I was reminded yesterday, by a group of close, girl, friends, how lucky I/we are to have friends in our lives that care enough about us, to reach out and wish us well in this pandemic. Their simple words to each other, and me, got me thinking about how much I miss the ability to get together with them while we fight this deadly virus.
2020 has been an unbelievably trying year for all of us. Social unrest, political insanity, restrictions on gathering, and of course the worst pandemic in a century, all have profoundly changed our lives. Will we ever get back to normal? Those much smarter than me say it is unlikely.
Because of what we are doing to curb the spread of this virus, staying home, not socializing, avoiding each other, we have slowly slipped into a world where we have lost contact with those around us that made up our daily network.
I know that I've been terrible about staying in touch with those I used to communicate with on a regular basis. You get so wrapped up in your own little cocoon that you forget about others until suddenly you realize it has been eight months since you last spoke with them.
You forget that those you love are going through the same withdrawals that you are, and they need that human contact just as much as you need it. You also forget that they are people too, with feelings, and concerns, although many times different ones then you, but important to them nonetheless.
I was reminded of this by someone that I love and respect, in my extended family, earlier this fall, during one of my stretches of writing against the current president. She correctly pointed out, that while she understands that my views are different than hers, it doesn't give me the right to denigrate her, or her views. It was especially disturbing that I was doing it while calling for all of us to come together and stop the nastiness towards each other.
She, of course, was right, and, shame on me.

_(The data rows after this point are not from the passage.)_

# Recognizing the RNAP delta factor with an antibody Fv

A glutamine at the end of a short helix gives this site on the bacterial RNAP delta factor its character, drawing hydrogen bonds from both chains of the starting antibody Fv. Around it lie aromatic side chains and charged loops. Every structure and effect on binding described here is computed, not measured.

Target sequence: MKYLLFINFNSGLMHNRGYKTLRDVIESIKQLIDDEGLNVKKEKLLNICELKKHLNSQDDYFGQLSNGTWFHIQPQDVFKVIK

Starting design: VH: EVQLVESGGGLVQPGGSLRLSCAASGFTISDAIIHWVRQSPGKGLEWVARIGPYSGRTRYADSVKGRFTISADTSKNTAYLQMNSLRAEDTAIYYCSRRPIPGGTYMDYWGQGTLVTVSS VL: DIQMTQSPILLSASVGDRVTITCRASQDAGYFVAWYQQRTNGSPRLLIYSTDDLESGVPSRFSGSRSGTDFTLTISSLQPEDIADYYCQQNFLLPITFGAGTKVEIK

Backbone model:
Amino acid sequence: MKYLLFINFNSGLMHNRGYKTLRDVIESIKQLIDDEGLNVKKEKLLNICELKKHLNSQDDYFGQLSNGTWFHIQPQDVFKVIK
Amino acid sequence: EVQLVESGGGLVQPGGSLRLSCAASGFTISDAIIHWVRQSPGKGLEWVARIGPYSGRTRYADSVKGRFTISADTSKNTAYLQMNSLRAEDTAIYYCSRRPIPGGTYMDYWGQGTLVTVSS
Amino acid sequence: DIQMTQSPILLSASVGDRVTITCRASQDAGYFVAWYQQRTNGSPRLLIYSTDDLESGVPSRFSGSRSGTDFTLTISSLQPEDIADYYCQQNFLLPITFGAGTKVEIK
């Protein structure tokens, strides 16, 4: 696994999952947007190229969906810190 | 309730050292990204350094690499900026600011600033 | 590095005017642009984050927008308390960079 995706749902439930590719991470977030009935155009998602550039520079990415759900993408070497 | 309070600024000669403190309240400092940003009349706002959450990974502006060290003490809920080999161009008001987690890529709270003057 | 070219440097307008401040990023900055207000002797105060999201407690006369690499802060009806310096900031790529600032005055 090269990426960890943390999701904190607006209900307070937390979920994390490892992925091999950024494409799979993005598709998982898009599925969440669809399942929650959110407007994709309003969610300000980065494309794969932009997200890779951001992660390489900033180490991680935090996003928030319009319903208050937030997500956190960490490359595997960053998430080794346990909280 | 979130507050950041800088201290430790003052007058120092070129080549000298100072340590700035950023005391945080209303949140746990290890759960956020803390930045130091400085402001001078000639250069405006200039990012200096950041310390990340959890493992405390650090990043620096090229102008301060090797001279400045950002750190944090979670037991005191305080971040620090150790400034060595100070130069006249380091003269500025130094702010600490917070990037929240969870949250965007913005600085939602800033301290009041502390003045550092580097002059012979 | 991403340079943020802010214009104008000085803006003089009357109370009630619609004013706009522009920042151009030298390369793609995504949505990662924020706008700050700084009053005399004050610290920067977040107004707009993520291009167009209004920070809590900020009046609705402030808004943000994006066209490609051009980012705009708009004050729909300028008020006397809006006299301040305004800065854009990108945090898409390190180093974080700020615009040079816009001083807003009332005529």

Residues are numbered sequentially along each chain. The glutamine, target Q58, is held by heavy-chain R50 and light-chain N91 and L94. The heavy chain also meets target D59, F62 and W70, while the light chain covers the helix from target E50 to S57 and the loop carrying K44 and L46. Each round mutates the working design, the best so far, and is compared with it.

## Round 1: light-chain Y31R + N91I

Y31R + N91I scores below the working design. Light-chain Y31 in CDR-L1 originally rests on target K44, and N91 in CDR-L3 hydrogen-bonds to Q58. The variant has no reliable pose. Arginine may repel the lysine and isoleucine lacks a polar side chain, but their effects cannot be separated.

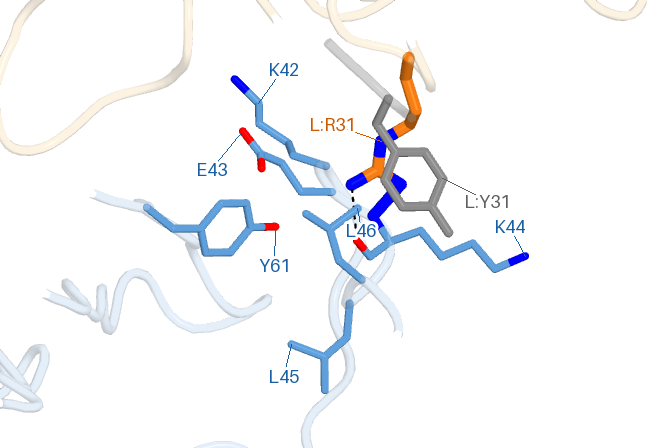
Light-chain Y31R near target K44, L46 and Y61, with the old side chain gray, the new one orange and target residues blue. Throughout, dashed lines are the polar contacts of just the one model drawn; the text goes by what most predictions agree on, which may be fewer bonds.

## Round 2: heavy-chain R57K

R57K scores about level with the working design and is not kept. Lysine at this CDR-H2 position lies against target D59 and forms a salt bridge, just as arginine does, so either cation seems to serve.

Our friends and family are the escape hatch to life we use when things get overwhelming. Grabbing lunch with an old friend, having a few couples over for drinks, joining them as they take a grandchild to the zoo, or just picking up the phone and talking about nothing for twenty minutes, are ways we lighten the load of daily life.
Not being able to do that this year has made it even harder for us to get through this awful mess. When I received the note from Homma Nancy yesterday, and the other Homma's replied in kind, it warmed my heart and made me think about how important to my world they were and are.

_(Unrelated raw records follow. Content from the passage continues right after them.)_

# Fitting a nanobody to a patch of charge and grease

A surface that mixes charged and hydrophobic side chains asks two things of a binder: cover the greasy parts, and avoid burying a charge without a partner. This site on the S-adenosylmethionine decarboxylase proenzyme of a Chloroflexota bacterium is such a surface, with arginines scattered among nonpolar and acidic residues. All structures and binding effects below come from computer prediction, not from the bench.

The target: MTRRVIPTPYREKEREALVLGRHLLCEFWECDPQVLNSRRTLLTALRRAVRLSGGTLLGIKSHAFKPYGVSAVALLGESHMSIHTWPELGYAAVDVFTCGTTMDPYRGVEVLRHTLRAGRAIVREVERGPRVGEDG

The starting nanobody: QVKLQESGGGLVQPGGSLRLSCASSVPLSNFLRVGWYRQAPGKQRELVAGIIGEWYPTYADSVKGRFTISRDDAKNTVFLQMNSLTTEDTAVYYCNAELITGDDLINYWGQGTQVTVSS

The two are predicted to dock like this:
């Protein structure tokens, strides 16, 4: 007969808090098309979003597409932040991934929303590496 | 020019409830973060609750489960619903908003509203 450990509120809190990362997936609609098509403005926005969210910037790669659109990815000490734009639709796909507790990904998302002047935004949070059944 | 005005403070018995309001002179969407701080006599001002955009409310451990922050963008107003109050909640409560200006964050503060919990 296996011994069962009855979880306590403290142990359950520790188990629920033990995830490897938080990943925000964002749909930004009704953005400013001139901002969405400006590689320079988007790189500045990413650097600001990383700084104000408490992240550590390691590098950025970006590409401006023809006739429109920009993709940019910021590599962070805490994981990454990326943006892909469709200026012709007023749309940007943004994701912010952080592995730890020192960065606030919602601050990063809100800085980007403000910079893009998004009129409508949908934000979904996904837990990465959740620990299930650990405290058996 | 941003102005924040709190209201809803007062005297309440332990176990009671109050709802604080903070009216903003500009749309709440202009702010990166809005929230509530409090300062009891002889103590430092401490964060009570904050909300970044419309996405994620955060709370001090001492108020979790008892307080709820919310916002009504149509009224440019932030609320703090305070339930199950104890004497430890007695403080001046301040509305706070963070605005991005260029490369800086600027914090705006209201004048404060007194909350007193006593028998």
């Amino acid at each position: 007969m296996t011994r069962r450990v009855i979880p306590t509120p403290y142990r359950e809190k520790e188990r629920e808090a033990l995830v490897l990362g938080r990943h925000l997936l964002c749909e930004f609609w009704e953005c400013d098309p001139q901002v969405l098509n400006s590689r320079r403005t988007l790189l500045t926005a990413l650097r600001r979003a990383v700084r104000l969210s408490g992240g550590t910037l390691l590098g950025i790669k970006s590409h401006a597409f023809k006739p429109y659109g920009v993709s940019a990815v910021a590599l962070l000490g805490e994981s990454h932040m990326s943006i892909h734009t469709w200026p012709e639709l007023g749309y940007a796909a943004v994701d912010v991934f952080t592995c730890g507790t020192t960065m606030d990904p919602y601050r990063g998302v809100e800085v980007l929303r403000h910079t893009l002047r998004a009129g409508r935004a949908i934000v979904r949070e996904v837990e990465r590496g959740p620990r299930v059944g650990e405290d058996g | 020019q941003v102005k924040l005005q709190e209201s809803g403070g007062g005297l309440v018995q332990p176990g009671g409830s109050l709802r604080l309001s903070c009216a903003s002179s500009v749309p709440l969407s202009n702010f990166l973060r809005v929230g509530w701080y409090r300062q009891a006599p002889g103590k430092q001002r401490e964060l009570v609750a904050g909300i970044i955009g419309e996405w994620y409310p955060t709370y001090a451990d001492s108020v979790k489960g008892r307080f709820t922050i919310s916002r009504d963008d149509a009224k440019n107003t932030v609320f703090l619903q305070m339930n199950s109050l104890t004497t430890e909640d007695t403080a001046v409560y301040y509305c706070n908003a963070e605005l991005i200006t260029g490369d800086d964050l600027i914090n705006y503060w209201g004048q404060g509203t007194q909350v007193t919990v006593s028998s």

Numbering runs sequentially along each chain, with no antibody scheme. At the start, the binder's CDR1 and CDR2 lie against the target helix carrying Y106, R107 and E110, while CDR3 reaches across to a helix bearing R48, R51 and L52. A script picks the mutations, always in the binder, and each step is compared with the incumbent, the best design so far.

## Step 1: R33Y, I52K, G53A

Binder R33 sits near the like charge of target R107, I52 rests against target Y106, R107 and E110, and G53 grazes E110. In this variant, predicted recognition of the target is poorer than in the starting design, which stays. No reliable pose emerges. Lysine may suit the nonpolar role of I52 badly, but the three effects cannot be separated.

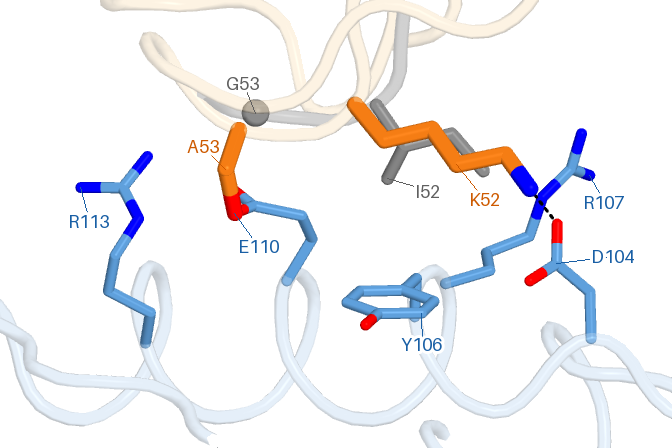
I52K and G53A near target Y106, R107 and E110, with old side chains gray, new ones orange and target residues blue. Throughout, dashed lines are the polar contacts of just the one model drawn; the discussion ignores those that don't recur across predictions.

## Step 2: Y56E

It also made me think about the other friends that have slipped away from my regular rotation of touching base this year. Friends from work, friends from college, friends from grade school, and friends from many other parts of my life, all have been pushed down on my list of things to do because of other priorities right now. And that is wrong of me to have done that.

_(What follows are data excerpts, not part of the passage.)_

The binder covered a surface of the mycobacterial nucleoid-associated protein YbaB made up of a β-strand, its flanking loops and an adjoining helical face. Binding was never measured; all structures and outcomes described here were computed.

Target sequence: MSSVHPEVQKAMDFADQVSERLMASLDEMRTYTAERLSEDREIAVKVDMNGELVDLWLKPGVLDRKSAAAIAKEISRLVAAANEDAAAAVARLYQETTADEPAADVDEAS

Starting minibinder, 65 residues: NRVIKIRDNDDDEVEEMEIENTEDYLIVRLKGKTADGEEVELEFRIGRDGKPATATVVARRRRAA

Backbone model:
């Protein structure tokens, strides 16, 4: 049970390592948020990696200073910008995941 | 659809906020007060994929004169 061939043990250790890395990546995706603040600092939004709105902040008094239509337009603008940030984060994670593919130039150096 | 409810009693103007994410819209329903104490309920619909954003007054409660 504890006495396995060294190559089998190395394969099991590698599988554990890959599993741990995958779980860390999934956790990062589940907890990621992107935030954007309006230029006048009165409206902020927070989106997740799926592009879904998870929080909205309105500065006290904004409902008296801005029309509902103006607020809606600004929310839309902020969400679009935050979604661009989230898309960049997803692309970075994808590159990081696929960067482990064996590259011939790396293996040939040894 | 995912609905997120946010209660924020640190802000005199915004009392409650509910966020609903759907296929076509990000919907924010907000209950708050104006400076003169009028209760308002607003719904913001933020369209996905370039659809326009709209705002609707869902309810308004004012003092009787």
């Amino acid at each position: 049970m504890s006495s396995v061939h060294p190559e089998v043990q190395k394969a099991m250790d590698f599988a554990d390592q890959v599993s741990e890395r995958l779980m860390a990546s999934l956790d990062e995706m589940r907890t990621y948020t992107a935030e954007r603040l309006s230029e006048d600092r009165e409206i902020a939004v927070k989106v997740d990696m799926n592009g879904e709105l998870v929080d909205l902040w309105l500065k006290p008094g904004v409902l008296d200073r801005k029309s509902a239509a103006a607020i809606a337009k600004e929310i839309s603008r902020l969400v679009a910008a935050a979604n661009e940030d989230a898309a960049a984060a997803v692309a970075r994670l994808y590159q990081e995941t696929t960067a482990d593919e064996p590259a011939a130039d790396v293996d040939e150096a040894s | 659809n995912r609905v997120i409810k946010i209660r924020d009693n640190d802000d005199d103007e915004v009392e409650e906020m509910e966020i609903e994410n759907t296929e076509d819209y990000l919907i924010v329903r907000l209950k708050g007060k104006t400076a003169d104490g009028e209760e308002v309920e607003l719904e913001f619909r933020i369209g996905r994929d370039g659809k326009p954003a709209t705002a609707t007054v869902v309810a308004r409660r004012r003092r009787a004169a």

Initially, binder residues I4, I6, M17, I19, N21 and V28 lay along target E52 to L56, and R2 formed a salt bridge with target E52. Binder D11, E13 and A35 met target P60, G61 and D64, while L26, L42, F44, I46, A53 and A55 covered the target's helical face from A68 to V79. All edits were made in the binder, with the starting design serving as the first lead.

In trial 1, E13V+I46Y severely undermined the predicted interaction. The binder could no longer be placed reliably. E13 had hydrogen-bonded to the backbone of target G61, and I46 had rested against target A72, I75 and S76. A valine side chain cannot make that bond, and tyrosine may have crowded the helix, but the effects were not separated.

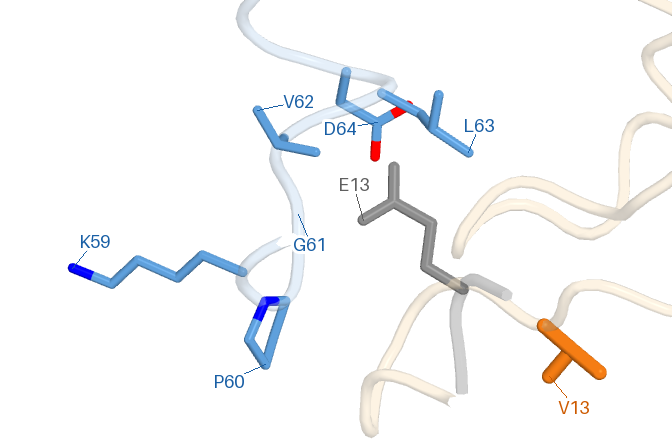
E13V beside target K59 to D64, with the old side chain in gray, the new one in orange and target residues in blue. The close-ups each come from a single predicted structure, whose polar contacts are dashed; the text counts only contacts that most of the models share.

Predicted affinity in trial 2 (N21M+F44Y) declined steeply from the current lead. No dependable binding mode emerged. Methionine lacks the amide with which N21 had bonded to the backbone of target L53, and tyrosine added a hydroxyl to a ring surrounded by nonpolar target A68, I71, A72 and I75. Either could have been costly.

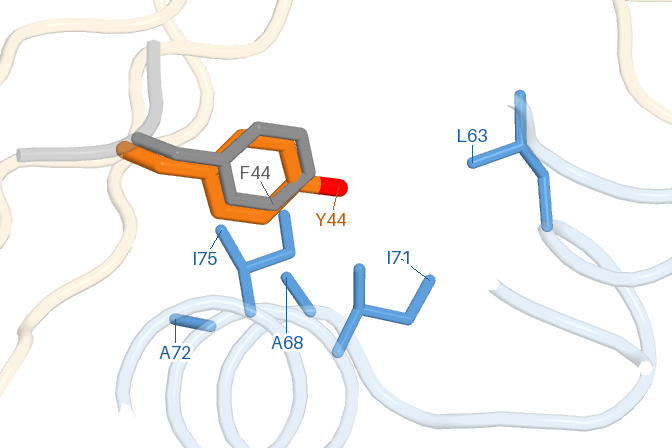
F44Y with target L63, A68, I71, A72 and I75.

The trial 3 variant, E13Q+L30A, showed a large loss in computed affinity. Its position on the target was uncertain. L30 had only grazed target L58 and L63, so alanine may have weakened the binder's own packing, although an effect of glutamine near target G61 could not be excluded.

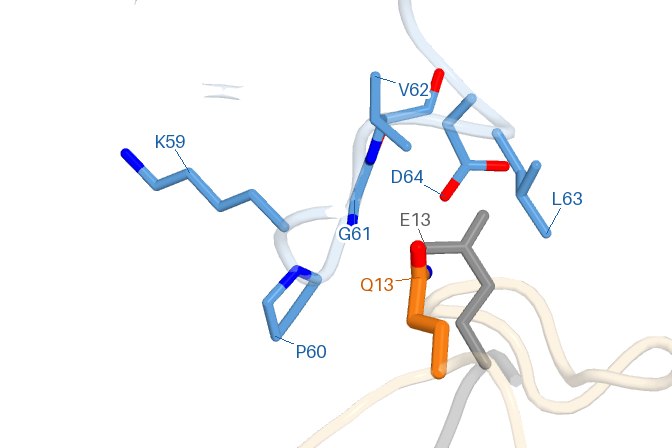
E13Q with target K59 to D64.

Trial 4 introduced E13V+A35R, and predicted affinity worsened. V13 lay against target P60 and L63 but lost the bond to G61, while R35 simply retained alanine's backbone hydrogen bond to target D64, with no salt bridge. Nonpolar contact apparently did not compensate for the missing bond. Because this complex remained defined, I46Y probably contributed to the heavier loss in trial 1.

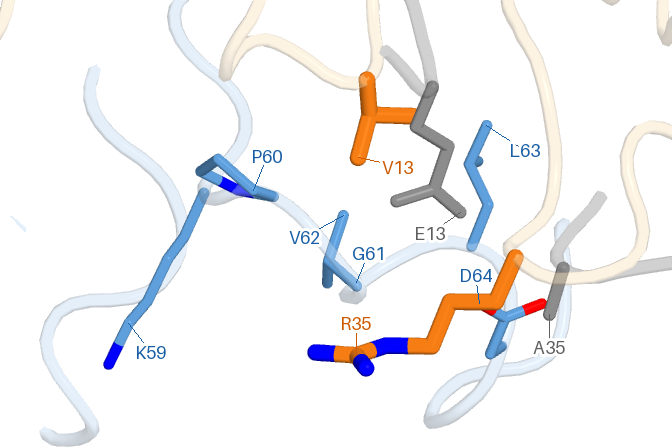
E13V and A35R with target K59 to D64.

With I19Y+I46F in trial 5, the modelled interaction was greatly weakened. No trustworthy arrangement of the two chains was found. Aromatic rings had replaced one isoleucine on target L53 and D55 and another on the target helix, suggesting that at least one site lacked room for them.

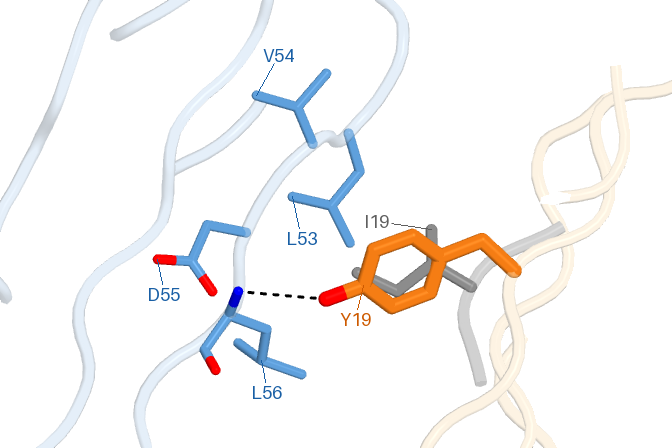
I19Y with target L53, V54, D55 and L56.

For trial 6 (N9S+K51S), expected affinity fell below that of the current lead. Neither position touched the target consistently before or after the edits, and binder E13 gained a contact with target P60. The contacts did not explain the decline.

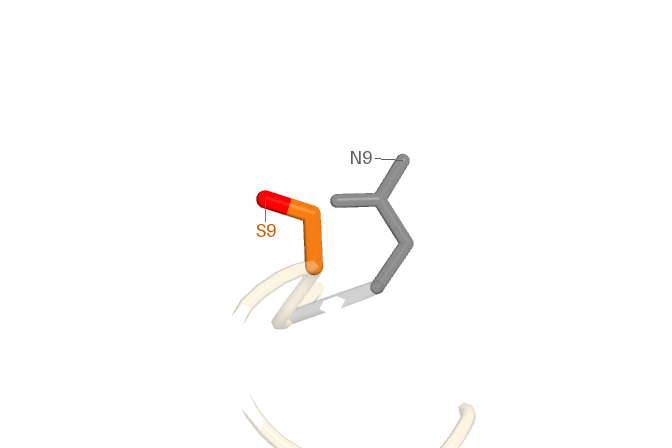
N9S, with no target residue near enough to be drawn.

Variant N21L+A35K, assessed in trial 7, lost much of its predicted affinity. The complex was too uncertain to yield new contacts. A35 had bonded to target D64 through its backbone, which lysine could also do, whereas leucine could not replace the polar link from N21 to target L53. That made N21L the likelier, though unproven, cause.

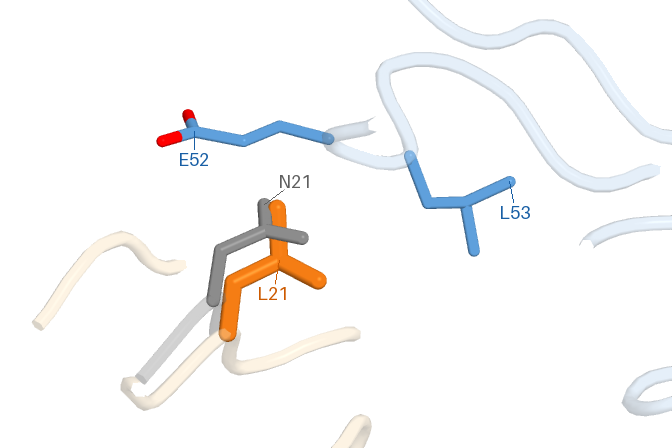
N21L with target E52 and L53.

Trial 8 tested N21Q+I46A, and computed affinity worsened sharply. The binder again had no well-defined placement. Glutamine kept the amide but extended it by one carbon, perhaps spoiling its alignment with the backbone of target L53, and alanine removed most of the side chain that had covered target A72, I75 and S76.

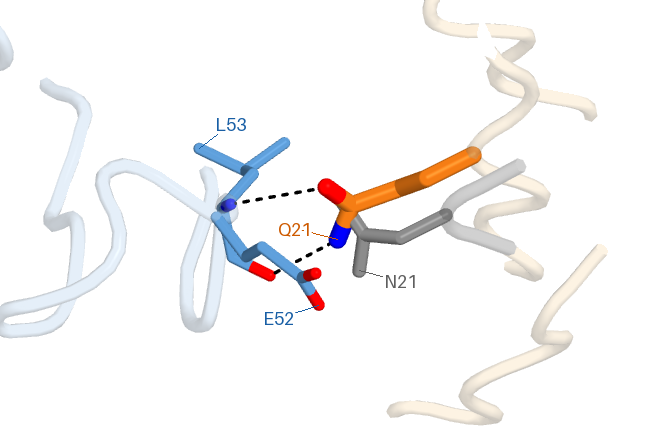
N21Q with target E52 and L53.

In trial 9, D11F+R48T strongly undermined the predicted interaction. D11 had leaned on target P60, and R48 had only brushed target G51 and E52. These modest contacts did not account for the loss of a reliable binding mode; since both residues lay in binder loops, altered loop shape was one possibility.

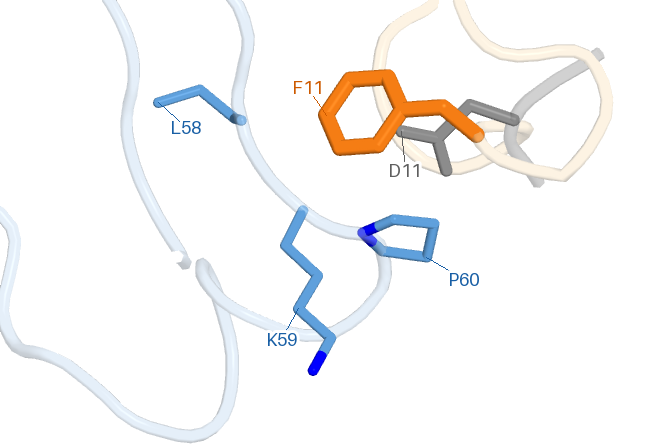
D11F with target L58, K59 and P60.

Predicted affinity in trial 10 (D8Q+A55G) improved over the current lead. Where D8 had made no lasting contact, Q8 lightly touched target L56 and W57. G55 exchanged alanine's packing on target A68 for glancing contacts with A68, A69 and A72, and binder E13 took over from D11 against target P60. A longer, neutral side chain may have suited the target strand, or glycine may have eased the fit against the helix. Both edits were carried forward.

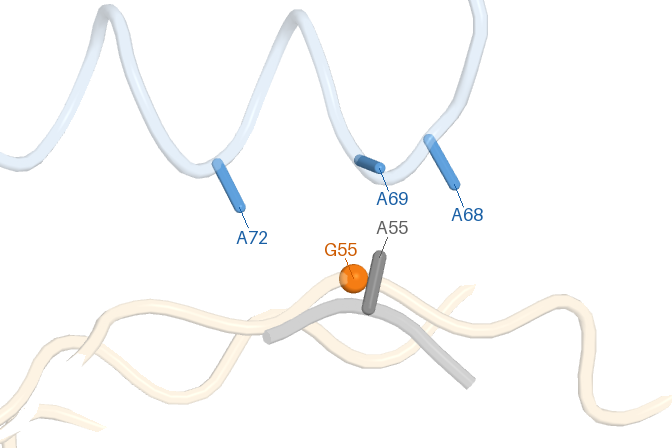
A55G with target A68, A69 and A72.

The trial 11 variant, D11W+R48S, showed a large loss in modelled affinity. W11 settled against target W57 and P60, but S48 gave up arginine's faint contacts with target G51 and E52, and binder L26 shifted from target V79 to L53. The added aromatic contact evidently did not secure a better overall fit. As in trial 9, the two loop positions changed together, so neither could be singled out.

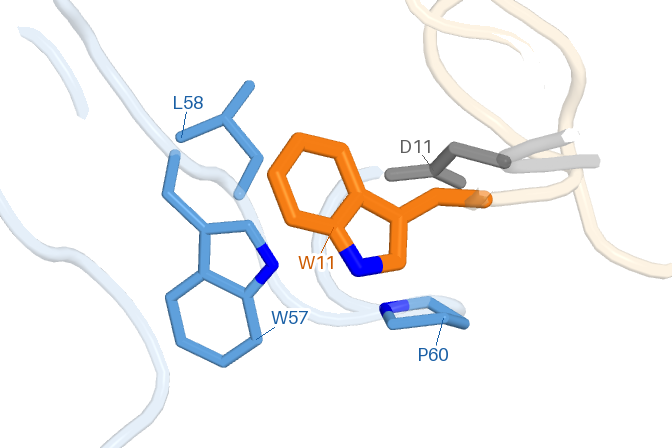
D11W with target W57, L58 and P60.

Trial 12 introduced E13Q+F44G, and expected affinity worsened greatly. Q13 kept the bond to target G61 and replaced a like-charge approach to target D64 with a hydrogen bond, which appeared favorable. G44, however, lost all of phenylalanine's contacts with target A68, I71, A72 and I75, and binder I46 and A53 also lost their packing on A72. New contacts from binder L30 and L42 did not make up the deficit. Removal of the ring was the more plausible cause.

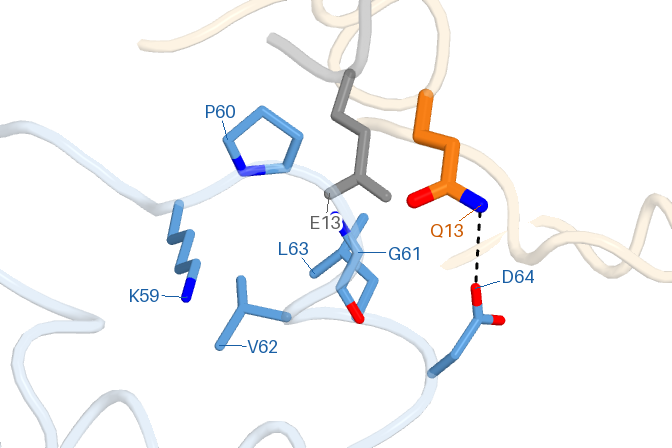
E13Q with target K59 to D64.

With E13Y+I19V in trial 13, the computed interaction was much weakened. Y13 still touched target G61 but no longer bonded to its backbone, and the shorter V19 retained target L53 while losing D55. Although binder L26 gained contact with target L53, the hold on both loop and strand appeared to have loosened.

These important people have been with me every step of the way in life, and me with them, helping each other, consoling each other, and cheering each other up when life gets in the way. I know we can't get together just yet like we would like to do, but I can certainly do a better job of staying in touch with them than I have been doing.
I promise to reach out to each of you in the next few weeks, if only to say hi, and let you know I still care, and still love you. Once this virus is defeated, and it is safe for us to see each other, I am making the offer for everyone to come out here, and let's have ourselves one giant welcome back party.
Happy Thanksgiving to each of you, and I hope that you and your families stay safe.